- Extracted data -
_ _ _ _ _

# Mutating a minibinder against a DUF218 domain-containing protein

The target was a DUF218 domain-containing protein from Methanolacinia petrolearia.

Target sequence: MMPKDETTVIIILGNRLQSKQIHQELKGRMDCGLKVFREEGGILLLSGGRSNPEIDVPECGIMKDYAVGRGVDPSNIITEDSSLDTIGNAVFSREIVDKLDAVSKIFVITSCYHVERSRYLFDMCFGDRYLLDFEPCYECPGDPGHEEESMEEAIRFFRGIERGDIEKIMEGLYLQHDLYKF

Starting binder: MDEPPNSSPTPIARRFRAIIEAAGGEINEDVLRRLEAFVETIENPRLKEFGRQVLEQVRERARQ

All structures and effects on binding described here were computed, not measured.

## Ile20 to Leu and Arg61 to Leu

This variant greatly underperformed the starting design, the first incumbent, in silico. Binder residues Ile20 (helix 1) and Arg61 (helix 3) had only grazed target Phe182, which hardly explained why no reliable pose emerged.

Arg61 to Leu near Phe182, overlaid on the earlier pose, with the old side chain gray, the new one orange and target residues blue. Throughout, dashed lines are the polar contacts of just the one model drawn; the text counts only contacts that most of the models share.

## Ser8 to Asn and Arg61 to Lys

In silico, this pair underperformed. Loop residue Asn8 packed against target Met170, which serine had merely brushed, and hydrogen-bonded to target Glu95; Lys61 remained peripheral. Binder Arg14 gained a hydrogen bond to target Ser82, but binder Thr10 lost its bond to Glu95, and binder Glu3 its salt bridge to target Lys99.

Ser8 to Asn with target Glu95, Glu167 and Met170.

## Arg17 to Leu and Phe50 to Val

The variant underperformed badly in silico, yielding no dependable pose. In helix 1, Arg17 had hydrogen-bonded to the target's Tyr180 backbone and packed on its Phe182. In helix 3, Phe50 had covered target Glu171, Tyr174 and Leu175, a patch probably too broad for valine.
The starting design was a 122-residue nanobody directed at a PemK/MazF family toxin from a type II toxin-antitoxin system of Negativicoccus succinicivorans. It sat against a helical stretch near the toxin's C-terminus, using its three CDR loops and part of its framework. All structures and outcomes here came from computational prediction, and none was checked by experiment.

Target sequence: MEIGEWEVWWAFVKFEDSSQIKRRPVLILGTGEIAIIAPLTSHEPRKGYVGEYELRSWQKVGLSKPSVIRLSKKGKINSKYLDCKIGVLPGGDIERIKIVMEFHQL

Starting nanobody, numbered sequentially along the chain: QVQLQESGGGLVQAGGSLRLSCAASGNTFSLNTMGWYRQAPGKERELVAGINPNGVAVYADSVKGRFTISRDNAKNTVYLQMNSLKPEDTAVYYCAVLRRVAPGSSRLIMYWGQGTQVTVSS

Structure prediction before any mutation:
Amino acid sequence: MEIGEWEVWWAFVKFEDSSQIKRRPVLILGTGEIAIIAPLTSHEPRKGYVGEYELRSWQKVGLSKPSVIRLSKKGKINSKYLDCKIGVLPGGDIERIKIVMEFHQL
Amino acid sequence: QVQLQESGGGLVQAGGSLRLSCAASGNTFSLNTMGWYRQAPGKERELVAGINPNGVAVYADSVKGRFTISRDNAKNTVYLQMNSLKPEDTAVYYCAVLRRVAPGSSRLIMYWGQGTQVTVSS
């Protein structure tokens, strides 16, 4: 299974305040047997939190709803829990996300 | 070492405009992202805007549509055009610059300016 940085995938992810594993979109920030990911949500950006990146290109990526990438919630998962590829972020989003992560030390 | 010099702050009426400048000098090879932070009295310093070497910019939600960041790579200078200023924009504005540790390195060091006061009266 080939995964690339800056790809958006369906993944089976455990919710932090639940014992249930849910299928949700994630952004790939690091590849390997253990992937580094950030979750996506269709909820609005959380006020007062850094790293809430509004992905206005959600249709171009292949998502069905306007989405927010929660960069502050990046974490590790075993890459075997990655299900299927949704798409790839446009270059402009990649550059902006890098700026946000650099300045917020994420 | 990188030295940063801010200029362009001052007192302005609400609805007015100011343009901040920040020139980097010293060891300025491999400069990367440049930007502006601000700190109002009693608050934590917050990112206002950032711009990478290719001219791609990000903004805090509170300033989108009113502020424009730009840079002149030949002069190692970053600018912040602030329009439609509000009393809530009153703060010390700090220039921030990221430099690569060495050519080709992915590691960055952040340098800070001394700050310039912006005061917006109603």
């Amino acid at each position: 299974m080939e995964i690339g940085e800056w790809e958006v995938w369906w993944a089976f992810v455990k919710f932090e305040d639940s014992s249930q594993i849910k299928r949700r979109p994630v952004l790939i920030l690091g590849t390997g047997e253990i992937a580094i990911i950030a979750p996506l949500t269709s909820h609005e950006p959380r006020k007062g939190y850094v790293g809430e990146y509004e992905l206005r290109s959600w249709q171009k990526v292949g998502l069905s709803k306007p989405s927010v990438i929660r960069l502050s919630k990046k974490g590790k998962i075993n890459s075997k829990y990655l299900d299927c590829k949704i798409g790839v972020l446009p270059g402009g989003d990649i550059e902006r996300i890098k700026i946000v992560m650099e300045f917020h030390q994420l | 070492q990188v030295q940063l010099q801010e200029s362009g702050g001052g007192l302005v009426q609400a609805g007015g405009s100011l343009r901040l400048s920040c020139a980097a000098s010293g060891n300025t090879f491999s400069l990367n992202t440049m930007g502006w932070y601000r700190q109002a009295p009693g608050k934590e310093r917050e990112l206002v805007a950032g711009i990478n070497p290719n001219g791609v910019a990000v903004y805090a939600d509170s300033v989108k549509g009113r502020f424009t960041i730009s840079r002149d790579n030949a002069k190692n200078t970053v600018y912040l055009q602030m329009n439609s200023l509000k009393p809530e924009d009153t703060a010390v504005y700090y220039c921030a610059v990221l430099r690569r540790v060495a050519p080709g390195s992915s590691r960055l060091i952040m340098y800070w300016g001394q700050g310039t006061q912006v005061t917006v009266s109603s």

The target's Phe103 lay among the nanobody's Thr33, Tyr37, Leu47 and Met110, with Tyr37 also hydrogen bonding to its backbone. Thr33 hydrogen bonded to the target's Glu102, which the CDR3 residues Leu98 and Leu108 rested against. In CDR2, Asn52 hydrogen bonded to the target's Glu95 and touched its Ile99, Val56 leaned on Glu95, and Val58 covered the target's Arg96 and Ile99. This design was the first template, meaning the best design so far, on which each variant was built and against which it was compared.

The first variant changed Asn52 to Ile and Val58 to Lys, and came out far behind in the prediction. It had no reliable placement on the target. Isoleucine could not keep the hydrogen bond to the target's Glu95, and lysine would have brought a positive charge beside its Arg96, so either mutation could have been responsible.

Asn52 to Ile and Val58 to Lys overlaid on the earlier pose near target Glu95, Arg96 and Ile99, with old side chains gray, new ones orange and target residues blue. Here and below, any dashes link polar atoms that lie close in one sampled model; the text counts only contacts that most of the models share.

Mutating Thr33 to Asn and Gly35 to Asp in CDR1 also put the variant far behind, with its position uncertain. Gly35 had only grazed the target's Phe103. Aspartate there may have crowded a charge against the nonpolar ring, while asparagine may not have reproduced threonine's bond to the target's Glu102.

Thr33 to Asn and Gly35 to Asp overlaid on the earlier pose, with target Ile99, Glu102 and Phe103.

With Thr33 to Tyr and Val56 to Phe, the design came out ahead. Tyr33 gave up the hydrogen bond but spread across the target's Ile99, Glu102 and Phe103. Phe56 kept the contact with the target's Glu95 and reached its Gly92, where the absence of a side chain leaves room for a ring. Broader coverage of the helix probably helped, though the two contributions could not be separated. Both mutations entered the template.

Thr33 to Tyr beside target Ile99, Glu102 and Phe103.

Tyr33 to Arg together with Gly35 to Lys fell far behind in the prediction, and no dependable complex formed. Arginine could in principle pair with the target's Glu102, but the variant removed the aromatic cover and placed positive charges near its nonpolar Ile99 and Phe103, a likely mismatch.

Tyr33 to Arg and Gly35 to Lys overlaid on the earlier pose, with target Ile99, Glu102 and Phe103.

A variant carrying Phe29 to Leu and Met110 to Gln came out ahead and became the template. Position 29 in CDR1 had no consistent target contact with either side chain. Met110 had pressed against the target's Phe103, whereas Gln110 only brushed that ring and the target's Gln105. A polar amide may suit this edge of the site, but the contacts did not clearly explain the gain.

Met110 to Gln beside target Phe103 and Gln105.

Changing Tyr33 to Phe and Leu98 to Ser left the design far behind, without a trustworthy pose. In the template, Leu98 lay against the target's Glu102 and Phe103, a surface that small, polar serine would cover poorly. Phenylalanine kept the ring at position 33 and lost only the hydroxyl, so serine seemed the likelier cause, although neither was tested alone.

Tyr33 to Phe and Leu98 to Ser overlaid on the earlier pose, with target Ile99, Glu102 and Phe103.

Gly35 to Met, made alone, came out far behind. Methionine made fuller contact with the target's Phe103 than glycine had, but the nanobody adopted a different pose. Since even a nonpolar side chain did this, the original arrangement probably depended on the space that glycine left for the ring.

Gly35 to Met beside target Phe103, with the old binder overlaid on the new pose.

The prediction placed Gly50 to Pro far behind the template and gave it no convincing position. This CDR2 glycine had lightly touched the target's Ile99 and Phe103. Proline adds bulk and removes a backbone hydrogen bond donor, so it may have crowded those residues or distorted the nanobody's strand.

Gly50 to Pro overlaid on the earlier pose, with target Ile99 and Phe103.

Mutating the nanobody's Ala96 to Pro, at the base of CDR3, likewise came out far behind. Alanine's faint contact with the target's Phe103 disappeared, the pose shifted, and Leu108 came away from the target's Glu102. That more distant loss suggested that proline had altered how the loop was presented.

_ _ _ _ _

- What you should do -
Within the data above, how many lines include "model"? The number alone is the answer.

- Answer to the problem -
2